(Exercise inputs Opens)

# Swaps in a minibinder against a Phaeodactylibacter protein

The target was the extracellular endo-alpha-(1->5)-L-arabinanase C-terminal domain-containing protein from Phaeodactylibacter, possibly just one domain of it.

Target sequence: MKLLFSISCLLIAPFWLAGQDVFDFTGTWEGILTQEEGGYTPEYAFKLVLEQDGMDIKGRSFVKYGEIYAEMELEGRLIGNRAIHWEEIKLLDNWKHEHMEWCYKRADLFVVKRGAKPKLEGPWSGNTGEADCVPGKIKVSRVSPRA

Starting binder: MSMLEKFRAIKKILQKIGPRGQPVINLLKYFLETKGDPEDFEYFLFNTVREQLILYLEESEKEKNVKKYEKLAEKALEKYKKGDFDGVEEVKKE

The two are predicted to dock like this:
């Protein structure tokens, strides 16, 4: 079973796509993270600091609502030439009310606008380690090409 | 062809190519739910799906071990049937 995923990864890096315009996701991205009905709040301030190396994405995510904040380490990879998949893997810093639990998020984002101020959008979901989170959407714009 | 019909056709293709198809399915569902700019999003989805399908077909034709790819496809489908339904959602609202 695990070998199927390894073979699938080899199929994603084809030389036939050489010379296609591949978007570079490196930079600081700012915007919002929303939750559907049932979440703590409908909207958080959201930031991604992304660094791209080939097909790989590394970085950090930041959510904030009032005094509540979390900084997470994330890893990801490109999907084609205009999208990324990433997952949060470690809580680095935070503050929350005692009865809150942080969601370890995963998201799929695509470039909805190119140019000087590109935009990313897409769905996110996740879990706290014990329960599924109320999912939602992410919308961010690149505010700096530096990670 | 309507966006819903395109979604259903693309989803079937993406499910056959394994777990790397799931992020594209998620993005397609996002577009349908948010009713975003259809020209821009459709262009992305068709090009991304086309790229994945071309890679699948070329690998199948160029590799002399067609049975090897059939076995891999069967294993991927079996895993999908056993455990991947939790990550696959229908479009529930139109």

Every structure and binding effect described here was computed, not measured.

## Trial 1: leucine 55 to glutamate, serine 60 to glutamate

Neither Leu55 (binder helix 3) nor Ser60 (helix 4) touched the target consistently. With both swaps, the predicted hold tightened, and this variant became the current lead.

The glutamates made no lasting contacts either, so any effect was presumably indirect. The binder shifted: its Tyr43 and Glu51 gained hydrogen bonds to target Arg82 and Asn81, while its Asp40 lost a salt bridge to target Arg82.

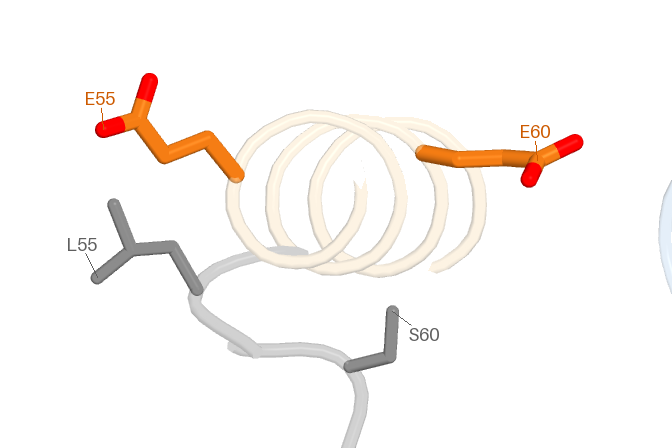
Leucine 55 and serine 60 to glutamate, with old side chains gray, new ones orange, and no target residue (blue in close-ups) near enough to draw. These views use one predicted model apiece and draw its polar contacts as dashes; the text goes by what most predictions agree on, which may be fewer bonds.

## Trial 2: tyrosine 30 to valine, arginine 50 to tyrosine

(Exercise inputs Closes)
(Exercise inputs Opens)

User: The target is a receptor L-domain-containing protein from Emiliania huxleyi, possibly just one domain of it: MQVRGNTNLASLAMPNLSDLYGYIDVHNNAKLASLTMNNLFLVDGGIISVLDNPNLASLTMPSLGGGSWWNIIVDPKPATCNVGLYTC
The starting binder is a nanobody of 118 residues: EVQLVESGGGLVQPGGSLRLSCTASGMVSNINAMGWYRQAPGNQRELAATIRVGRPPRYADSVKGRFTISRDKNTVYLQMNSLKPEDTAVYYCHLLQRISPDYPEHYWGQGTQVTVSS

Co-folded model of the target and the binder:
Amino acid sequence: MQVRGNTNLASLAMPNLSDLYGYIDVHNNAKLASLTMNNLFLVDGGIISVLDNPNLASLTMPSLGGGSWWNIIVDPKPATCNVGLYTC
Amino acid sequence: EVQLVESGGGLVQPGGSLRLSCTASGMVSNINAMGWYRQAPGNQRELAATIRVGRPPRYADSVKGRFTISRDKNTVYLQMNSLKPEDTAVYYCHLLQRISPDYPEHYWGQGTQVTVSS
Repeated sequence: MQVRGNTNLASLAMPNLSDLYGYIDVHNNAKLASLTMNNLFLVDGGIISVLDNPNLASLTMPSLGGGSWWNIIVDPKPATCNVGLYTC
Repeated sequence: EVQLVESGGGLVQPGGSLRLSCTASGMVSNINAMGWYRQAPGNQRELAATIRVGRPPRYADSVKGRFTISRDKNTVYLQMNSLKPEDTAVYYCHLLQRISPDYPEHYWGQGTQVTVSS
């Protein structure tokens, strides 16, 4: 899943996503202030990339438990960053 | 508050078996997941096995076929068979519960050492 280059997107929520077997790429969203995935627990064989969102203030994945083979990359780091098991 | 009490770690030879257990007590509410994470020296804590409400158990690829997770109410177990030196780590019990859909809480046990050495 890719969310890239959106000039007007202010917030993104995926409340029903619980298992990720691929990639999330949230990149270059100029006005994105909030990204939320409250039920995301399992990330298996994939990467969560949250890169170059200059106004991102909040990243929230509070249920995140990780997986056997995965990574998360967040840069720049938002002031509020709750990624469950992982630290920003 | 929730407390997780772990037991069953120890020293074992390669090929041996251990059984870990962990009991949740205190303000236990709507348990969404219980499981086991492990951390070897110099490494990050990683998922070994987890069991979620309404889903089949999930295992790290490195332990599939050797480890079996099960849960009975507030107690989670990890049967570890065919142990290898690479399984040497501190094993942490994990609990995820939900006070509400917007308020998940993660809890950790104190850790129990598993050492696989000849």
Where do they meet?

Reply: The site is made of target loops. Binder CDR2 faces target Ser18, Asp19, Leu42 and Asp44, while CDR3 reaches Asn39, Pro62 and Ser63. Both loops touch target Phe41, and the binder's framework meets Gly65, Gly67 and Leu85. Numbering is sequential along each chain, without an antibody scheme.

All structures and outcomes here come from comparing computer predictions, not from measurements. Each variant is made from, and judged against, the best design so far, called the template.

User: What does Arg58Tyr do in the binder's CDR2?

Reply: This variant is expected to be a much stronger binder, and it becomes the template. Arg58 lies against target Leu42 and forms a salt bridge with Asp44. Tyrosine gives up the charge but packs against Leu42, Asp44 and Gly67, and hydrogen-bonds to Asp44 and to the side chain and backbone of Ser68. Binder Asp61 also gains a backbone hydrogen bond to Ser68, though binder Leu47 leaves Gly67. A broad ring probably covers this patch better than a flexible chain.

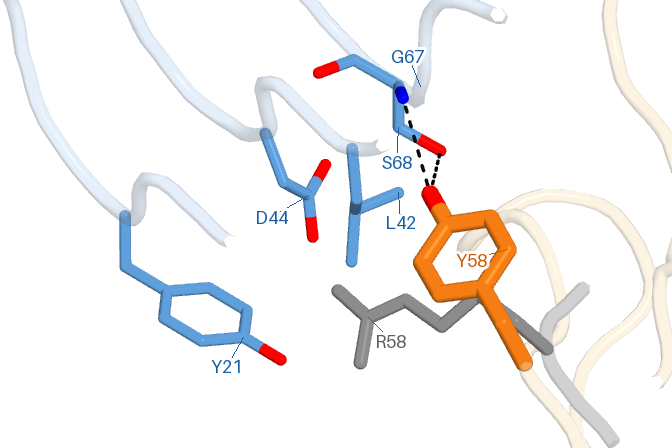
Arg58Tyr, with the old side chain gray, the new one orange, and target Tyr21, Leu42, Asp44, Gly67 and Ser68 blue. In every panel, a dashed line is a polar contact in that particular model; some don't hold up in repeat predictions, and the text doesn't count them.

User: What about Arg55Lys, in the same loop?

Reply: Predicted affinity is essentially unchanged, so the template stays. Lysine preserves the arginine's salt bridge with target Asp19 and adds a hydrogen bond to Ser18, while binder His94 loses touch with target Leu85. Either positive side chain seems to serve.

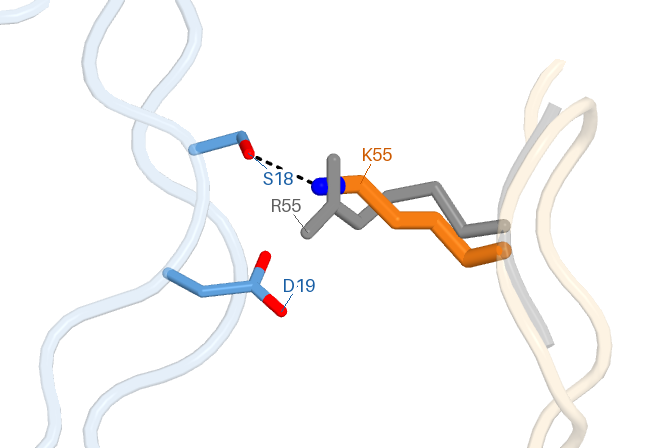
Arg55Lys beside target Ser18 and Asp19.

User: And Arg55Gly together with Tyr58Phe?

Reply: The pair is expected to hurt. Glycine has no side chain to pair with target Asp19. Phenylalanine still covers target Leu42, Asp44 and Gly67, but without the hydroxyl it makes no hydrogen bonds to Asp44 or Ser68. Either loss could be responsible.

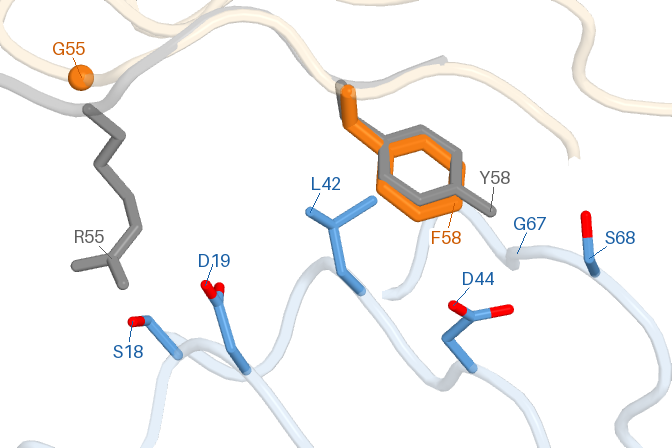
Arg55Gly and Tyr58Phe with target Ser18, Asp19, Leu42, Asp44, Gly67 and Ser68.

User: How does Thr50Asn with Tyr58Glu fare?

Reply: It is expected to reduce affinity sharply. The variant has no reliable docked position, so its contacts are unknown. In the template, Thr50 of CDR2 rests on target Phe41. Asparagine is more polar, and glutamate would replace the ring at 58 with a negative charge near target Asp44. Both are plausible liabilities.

(Exercise inputs Closes)

Return exactly, and only, the lines above starting at the line that contains "# Swaps in a" and ending at the line that contains "Neither Leu55 (binder".

# Swaps in a minibinder against a Phaeodactylibacter protein

The target was the extracellular endo-alpha-(1->5)-L-arabinanase C-terminal domain-containing protein from Phaeodactylibacter, possibly just one domain of it.

Target sequence: MKLLFSISCLLIAPFWLAGQDVFDFTGTWEGILTQEEGGYTPEYAFKLVLEQDGMDIKGRSFVKYGEIYAEMELEGRLIGNRAIHWEEIKLLDNWKHEHMEWCYKRADLFVVKRGAKPKLEGPWSGNTGEADCVPGKIKVSRVSPRA

Starting binder: MSMLEKFRAIKKILQKIGPRGQPVINLLKYFLETKGDPEDFEYFLFNTVREQLILYLEESEKEKNVKKYEKLAEKALEKYKKGDFDGVEEVKKE

The two are predicted to dock like this:
């Protein structure tokens, strides 16, 4: 079973796509993270600091609502030439009310606008380690090409 | 062809190519739910799906071990049937 995923990864890096315009996701991205009905709040301030190396994405995510904040380490990879998949893997810093639990998020984002101020959008979901989170959407714009 | 019909056709293709198809399915569902700019999003989805399908077909034709790819496809489908339904959602609202 695990070998199927390894073979699938080899199929994603084809030389036939050489010379296609591949978007570079490196930079600081700012915007919002929303939750559907049932979440703590409908909207958080959201930031991604992304660094791209080939097909790989590394970085950090930041959510904030009032005094509540979390900084997470994330890893990801490109999907084609205009999208990324990433997952949060470690809580680095935070503050929350005692009865809150942080969601370890995963998201799929695509470039909805190119140019000087590109935009990313897409769905996110996740879990706290014990329960599924109320999912939602992410919308961010690149505010700096530096990670 | 309507966006819903395109979604259903693309989803079937993406499910056959394994777990790397799931992020594209998620993005397609996002577009349908948010009713975003259809020209821009459709262009992305068709090009991304086309790229994945071309890679699948070329690998199948160029590799002399067609049975090897059939076995891999069967294993991927079996895993999908056993455990991947939790990550696959229908479009529930139109």

Every structure and binding effect described here was computed, not measured.

## Trial 1: leucine 55 to glutamate, serine 60 to glutamate

Neither Leu55 (binder helix 3) nor Ser60 (helix 4) touched the target consistently. With both swaps, the predicted hold tightened, and this variant became the current lead.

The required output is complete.